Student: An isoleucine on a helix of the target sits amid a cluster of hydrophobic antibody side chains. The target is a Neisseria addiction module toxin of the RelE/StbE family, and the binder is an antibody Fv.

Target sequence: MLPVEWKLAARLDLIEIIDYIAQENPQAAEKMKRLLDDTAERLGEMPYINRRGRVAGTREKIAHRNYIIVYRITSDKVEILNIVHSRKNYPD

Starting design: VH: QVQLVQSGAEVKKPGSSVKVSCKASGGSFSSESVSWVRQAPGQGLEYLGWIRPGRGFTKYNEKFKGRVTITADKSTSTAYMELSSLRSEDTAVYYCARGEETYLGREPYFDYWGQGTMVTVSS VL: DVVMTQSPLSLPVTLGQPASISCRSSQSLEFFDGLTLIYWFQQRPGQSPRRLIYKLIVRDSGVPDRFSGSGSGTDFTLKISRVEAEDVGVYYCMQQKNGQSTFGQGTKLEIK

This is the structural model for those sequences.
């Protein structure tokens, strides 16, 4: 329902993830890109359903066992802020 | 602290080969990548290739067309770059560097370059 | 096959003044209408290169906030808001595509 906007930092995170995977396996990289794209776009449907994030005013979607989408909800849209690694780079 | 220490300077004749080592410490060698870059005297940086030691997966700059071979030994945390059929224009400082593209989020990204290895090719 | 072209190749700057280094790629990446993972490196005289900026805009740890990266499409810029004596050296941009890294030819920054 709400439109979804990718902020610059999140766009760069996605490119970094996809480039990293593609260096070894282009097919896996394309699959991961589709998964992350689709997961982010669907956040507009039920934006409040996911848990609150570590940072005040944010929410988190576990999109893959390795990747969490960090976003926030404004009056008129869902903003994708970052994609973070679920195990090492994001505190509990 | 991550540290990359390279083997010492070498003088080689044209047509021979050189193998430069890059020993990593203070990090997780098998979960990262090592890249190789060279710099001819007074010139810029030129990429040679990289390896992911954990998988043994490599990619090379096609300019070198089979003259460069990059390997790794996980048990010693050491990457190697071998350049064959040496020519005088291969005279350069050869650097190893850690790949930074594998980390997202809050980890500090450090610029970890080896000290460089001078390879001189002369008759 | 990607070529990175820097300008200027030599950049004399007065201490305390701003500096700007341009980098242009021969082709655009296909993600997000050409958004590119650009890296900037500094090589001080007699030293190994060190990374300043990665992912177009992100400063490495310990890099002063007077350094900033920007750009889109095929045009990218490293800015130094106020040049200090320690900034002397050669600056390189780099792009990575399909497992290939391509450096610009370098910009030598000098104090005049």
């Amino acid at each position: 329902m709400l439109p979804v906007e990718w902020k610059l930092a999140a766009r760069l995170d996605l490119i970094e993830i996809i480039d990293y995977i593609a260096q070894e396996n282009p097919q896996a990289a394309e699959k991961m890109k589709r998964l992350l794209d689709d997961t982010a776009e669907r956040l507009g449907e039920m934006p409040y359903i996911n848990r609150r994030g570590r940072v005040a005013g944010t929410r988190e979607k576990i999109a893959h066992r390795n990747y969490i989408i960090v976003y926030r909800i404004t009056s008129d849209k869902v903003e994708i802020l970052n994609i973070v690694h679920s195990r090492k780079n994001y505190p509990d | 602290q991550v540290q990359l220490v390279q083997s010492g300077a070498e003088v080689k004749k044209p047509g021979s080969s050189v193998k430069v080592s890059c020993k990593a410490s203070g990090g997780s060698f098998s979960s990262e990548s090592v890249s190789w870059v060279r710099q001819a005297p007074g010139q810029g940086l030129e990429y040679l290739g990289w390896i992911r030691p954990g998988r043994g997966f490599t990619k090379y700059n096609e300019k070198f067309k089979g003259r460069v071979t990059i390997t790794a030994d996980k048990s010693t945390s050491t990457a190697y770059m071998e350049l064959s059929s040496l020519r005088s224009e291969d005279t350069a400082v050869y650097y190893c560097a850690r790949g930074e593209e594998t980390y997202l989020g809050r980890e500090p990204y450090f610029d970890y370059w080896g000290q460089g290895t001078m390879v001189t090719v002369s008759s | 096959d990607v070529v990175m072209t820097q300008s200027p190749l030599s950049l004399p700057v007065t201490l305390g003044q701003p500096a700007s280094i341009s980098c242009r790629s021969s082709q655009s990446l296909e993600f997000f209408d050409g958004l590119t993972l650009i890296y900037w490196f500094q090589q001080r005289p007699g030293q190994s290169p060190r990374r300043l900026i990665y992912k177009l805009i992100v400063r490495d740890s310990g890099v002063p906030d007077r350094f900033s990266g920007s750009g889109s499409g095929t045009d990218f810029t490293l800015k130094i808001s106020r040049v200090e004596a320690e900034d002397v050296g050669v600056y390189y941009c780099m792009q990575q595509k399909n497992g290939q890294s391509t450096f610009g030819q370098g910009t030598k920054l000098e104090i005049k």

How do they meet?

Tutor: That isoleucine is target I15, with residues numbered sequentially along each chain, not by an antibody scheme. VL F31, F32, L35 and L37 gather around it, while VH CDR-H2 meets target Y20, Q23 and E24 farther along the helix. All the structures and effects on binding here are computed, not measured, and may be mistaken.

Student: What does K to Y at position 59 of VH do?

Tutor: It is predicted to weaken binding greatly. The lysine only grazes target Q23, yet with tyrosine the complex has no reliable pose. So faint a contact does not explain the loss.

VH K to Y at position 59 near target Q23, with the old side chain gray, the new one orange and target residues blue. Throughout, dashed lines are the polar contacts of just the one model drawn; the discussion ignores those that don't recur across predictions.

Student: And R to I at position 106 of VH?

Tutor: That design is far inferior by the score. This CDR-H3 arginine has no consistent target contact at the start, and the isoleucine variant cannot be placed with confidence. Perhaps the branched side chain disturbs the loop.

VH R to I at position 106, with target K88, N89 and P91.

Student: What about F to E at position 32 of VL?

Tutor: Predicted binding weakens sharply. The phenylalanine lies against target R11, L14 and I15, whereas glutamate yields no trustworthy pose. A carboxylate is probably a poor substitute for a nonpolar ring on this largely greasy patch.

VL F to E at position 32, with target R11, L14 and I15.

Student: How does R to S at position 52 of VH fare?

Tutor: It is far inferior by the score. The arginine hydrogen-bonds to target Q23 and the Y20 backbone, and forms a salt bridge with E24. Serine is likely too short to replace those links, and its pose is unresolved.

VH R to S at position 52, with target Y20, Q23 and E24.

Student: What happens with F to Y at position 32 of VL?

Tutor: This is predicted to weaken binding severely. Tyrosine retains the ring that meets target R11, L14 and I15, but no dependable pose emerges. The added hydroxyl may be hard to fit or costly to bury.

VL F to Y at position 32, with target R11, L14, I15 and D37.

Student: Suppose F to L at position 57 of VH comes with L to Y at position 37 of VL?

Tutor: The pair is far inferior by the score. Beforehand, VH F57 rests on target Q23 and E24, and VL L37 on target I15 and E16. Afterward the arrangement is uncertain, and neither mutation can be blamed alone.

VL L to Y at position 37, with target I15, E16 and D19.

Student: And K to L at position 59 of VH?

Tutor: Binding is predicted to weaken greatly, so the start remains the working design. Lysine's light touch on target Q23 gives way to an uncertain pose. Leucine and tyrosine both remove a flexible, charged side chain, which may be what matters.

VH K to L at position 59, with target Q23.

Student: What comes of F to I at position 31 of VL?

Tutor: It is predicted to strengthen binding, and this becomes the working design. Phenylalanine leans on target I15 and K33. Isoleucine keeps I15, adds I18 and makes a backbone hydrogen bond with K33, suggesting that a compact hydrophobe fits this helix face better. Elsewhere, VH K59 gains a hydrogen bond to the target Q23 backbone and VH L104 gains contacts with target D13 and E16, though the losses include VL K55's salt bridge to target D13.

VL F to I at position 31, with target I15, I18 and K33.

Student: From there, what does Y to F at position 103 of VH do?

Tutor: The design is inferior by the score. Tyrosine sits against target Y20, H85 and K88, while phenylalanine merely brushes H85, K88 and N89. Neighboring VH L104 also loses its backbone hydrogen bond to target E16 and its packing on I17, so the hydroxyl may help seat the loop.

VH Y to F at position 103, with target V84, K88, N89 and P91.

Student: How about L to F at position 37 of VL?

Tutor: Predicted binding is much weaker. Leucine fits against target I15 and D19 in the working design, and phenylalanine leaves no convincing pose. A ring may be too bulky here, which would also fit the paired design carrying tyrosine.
-=-=-
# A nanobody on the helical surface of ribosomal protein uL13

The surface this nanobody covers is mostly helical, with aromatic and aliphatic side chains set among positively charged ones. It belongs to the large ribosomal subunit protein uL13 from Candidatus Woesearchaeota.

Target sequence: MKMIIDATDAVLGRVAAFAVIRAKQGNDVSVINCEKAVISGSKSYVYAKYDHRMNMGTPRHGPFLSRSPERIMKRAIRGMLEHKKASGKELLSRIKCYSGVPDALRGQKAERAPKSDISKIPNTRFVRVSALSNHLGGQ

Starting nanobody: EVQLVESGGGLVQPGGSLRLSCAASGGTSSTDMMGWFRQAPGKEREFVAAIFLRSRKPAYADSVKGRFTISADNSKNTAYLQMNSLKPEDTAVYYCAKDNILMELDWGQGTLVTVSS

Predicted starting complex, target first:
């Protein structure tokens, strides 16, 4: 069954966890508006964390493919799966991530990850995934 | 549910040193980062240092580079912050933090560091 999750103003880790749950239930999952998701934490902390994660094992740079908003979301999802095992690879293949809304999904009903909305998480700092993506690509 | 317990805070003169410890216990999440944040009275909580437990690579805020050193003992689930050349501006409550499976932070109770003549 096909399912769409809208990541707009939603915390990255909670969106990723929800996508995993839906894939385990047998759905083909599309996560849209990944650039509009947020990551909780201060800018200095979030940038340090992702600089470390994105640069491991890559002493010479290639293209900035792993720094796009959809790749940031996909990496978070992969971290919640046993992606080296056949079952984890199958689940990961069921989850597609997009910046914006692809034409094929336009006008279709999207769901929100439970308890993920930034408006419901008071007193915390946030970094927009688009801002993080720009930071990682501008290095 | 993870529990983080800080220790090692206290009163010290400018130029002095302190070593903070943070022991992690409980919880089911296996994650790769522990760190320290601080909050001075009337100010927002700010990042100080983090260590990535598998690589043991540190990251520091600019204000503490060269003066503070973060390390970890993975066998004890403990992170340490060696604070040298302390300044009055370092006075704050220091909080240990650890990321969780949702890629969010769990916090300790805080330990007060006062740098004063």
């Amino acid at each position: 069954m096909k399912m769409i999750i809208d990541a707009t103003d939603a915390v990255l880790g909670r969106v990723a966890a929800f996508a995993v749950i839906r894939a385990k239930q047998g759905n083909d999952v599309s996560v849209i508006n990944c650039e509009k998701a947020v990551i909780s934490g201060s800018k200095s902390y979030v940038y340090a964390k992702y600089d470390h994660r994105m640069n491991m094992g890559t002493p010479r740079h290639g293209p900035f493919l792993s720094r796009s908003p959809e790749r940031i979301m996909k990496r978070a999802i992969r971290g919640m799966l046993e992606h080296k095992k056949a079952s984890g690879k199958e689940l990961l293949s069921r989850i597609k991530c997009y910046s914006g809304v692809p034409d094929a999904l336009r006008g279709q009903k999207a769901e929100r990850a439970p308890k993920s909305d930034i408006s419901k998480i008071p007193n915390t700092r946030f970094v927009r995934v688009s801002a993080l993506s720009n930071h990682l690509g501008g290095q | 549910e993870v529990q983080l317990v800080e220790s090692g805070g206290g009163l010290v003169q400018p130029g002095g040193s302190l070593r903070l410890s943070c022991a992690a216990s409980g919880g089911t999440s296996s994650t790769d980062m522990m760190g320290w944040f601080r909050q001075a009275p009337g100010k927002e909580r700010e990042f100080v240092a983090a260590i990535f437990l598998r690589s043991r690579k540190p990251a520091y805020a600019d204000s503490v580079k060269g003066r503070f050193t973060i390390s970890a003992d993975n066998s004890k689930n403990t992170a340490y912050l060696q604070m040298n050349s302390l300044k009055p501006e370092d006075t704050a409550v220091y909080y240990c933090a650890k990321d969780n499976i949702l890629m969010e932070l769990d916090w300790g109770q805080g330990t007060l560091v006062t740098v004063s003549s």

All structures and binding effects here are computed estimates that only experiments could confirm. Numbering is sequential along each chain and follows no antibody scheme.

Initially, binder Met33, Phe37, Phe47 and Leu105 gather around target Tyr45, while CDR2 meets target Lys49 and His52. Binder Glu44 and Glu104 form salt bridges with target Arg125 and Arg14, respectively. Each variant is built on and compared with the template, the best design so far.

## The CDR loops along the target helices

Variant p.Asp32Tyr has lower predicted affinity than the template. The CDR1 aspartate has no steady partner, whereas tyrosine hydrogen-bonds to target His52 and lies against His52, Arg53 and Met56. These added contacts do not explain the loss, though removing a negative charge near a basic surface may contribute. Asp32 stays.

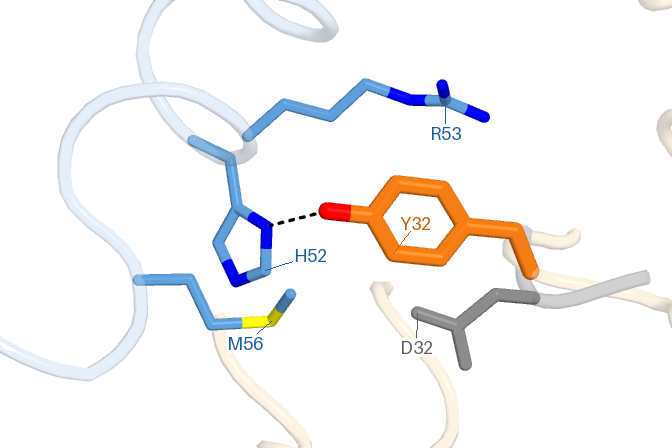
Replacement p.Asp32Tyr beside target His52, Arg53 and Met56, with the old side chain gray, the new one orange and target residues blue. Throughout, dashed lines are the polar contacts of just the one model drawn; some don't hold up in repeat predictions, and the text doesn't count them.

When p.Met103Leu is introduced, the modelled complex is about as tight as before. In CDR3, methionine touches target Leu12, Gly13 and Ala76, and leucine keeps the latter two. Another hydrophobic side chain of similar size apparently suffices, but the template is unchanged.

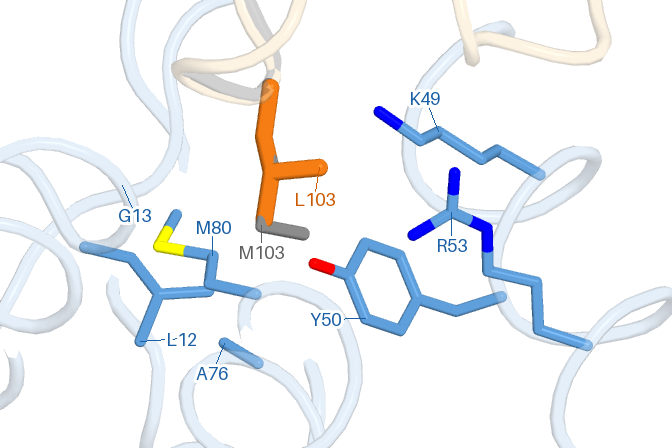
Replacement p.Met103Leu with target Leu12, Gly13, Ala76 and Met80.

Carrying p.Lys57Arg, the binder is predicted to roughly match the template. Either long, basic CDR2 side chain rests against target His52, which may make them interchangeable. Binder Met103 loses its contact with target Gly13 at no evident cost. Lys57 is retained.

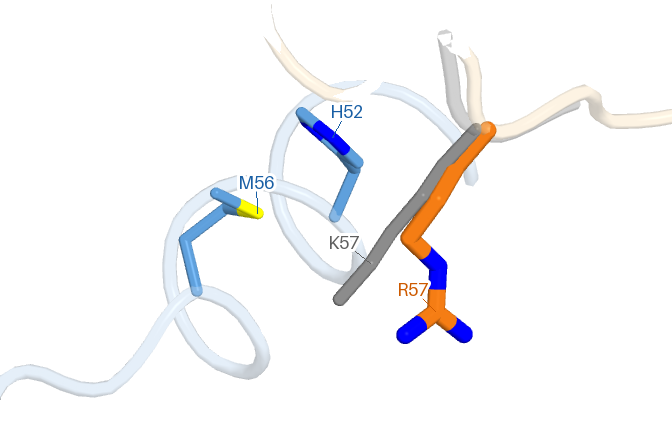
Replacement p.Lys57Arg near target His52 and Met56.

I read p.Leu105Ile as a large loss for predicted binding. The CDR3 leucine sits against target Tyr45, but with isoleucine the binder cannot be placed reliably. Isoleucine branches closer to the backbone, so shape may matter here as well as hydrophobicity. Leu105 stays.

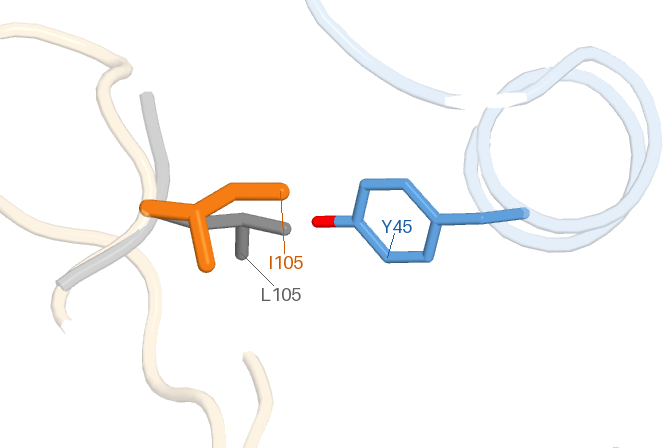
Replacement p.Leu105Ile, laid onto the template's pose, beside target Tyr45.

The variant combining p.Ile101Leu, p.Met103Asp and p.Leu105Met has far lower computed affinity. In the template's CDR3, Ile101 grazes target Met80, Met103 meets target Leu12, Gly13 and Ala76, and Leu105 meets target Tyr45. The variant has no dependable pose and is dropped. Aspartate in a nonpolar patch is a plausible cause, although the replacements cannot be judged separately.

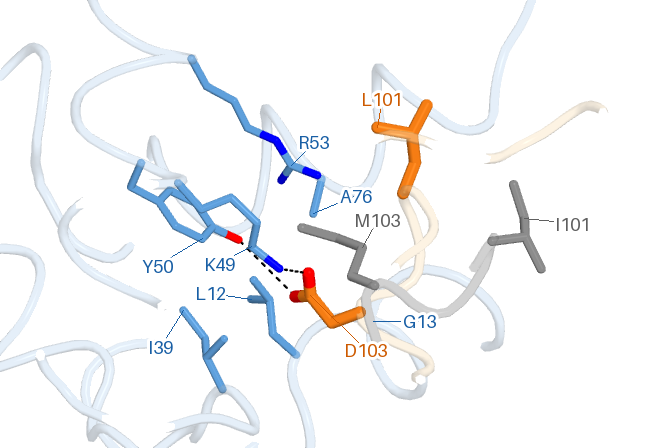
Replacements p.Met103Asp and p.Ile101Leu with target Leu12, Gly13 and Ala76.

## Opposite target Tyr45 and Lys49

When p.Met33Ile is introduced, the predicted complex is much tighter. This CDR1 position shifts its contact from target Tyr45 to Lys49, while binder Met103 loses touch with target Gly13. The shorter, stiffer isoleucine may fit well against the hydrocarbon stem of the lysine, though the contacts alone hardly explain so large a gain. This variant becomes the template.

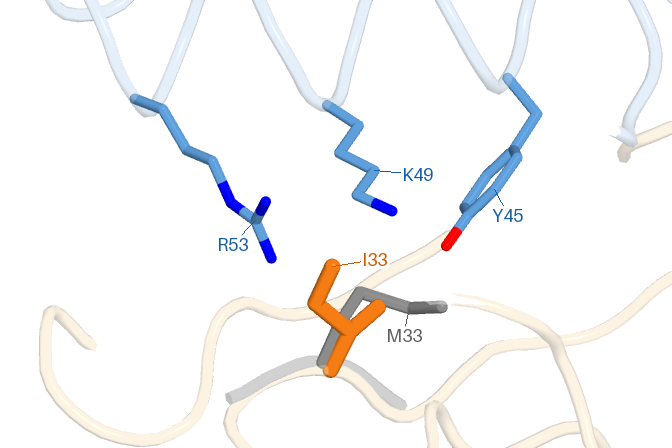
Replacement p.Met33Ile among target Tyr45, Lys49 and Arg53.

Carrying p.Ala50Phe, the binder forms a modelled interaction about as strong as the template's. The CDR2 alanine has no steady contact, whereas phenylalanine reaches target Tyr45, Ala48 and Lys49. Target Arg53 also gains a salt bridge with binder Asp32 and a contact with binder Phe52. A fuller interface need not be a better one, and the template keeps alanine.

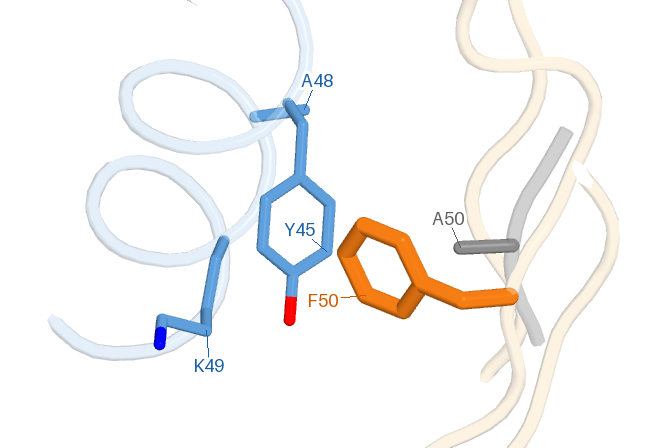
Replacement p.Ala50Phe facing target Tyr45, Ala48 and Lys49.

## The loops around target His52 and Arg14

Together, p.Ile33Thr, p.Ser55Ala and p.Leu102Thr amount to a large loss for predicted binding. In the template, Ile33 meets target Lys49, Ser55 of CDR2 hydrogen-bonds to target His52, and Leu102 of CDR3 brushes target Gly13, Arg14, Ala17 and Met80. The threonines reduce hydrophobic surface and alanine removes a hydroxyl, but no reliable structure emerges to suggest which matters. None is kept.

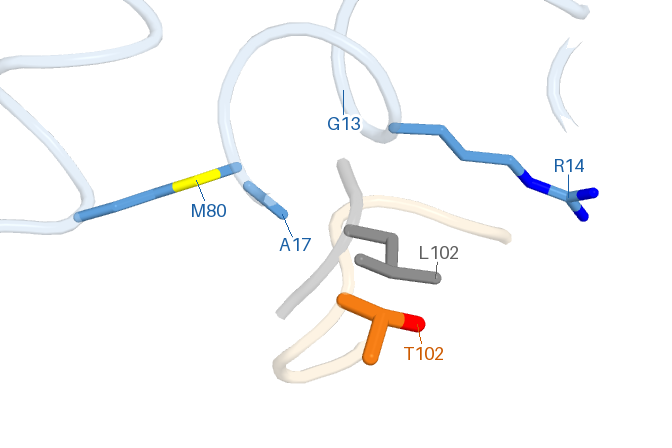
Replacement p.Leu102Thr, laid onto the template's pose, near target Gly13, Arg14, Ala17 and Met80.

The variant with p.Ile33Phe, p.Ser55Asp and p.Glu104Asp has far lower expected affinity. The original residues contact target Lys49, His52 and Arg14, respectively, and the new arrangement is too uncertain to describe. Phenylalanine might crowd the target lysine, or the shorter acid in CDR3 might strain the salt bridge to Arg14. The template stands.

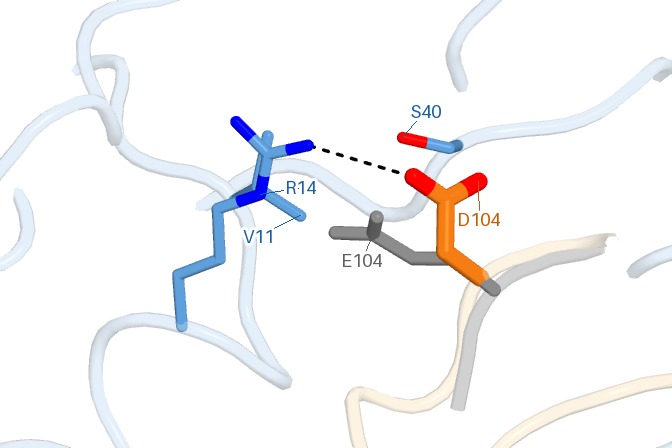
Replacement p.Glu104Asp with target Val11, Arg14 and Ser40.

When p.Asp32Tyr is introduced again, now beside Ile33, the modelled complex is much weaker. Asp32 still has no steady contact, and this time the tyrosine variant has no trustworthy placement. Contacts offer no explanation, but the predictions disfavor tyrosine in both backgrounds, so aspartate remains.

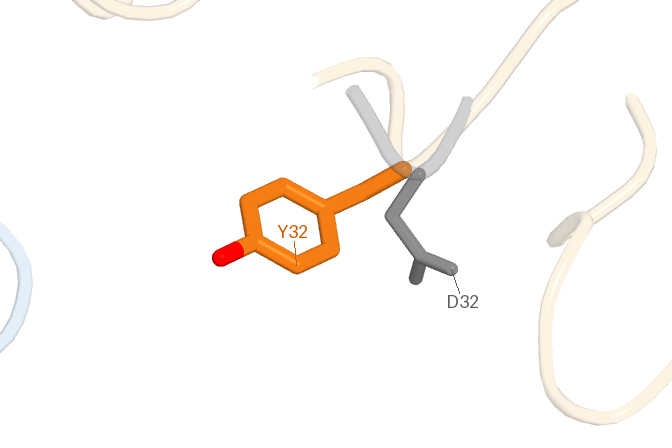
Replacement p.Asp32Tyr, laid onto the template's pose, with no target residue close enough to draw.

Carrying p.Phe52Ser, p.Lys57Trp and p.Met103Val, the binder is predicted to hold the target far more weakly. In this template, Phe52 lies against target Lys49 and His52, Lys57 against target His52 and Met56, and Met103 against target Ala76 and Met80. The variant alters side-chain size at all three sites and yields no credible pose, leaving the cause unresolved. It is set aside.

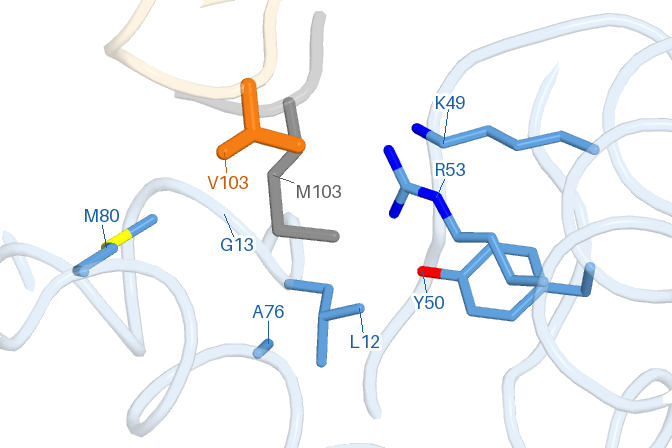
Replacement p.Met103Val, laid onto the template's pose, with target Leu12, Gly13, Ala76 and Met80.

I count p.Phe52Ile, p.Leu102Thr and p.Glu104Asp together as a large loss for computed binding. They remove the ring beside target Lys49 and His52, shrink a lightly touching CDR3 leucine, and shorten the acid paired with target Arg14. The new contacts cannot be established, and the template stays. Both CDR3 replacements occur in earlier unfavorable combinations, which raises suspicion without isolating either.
-=-=-
What is needed:
Return, with no change at all, every line in the entries above from the line containing "Student: An isoleucine" through the line containing "This is the".

Result for this task:
Student: An isoleucine on a helix of the target sits amid a cluster of hydrophobic antibody side chains. The target is a Neisseria addiction module toxin of the RelE/StbE family, and the binder is an antibody Fv.

Target sequence: MLPVEWKLAARLDLIEIIDYIAQENPQAAEKMKRLLDDTAERLGEMPYINRRGRVAGTREKIAHRNYIIVYRITSDKVEILNIVHSRKNYPD

Starting design: VH: QVQLVQSGAEVKKPGSSVKVSCKASGGSFSSESVSWVRQAPGQGLEYLGWIRPGRGFTKYNEKFKGRVTITADKSTSTAYMELSSLRSEDTAVYYCARGEETYLGREPYFDYWGQGTMVTVSS VL: DVVMTQSPLSLPVTLGQPASISCRSSQSLEFFDGLTLIYWFQQRPGQSPRRLIYKLIVRDSGVPDRFSGSGSGTDFTLKISRVEAEDVGVYYCMQQKNGQSTFGQGTKLEIK

This is the structural model for those sequences.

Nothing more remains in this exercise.